S. G. L. – C’est une drôle de chose que ces ateliers d’écriture. Quand on me demandait d’en animer, je refusais, m’en sentais incapable, illégitime. Et puis un jour j’ai accepté. C’était une demande de la Maison de la Poésie de Nantes pour un travail autour de Lucien Suel, un inclassable poète (qui d’ailleurs a publié à la Contre Allée) à l’ancienne maison d’arrêt de Nantes. Je me suis lancée pour l’expérience. Et puis j’ai continué sur des projets plus longs toujours dans des prisons, lors de résidences d’écriture, et en milieu scolaire. J’aime accompagner à l’émergence de la parole, de l’écriture, de la création. Il n’y a rien de plus satisfaisant quand on arrive à porter quelqu’un a priori très éloigné de la poésie, et qui se révèle. C’est beau, touchant. Je n’ai aucune recette, tout est une question de mise en confiance le plus souvent. Il faut savoir se remettre en question, être souple, s’adapter aux publics, mais j’aime beaucoup, cela me rappelle chaque fois la force des mots, de la création.
A. G. – Enfin, chère Sophie, si un jeune venait te voir et te disait je veux faire comme toi, être poète, y consacrer ma vie. Que lui dirais-tu, quels conseils aurais-tu éventuellement à lui donner ?

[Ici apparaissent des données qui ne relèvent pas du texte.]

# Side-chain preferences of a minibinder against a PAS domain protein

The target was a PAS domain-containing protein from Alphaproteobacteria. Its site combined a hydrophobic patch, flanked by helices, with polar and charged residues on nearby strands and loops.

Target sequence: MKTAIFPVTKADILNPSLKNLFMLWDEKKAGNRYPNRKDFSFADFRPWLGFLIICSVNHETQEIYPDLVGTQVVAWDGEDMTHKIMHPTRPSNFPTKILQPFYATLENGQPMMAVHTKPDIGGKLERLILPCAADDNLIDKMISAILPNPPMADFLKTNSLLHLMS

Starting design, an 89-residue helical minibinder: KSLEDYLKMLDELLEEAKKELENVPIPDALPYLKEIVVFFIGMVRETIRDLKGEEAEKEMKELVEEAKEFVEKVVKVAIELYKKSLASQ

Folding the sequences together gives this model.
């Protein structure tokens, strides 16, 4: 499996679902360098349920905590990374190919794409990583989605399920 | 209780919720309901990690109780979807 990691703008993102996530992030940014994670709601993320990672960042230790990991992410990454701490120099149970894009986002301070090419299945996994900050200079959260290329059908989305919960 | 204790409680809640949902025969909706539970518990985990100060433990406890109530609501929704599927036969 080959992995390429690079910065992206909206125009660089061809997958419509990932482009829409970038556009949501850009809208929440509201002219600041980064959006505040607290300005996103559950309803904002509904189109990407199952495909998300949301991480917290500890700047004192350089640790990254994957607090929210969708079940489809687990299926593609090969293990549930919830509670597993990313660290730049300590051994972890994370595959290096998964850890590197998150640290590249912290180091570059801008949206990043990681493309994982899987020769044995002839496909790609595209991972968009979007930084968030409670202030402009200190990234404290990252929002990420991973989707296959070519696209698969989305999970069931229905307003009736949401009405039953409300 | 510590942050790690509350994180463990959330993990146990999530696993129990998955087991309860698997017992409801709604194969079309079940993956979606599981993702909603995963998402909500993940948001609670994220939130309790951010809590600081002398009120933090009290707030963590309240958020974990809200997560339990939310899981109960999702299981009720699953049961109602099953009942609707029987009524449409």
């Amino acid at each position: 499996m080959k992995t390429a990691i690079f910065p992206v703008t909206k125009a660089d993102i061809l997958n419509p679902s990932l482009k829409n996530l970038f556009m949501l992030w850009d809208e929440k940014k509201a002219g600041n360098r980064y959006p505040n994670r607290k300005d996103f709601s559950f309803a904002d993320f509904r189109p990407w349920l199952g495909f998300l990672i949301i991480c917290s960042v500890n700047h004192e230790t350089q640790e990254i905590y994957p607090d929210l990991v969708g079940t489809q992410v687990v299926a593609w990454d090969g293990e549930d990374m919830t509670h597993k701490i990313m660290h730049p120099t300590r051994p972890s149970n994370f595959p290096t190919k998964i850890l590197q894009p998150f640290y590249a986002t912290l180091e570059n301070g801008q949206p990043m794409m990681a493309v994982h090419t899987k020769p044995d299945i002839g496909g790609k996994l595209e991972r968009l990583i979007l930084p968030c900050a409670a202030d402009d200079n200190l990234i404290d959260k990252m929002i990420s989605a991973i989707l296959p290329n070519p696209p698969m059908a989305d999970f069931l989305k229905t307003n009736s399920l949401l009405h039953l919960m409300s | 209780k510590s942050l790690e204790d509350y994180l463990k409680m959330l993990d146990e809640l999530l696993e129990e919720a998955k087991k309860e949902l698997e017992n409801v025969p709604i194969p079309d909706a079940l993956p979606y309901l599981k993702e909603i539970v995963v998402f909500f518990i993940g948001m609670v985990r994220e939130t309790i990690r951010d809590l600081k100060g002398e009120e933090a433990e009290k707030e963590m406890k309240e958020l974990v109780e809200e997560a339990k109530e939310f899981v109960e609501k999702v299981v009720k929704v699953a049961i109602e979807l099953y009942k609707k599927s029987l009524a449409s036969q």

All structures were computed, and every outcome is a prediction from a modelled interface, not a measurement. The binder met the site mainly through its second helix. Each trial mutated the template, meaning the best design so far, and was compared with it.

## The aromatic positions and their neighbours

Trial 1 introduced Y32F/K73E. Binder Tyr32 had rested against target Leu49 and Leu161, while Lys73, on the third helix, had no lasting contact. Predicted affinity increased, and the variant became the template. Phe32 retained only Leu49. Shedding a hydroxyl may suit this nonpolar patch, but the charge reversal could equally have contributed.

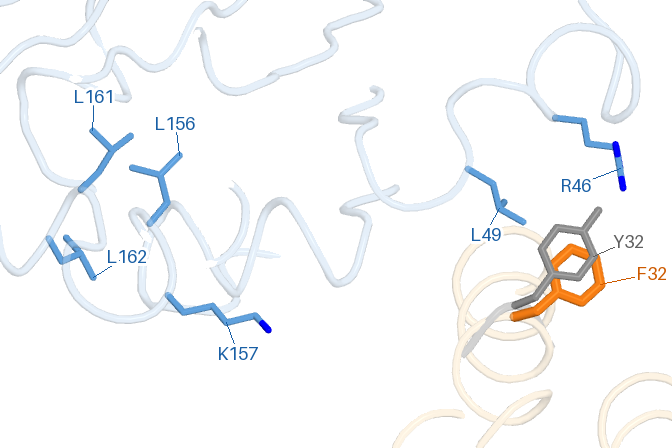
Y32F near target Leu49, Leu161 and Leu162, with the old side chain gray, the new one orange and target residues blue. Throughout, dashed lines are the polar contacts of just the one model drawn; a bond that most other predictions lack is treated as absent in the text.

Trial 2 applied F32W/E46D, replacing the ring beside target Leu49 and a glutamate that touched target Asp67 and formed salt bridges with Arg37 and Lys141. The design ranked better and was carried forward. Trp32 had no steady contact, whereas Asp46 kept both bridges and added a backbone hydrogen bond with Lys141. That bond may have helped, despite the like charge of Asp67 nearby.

S. G. L. – Oh la la… c’est une question difficile. Mon expérience ne vaut que pour moi. Au-delà de conseils de publications, je dirais à ce jeune, cette jeune, poète, de prendre des chemins de traverse, d’être curieux, de lire énormément, poésie, littérature, d’aller à des lectures. D’abord et toujours se nourrir de ce que font les autres, les aîné-e-s comme les contemporain-e-s. Pour s’engager en poésie, en littérature, il faut ressentir que c’est ça, et pas autre chose, et puiser là la force pour continuer, s’obstiner, travailler et travailler.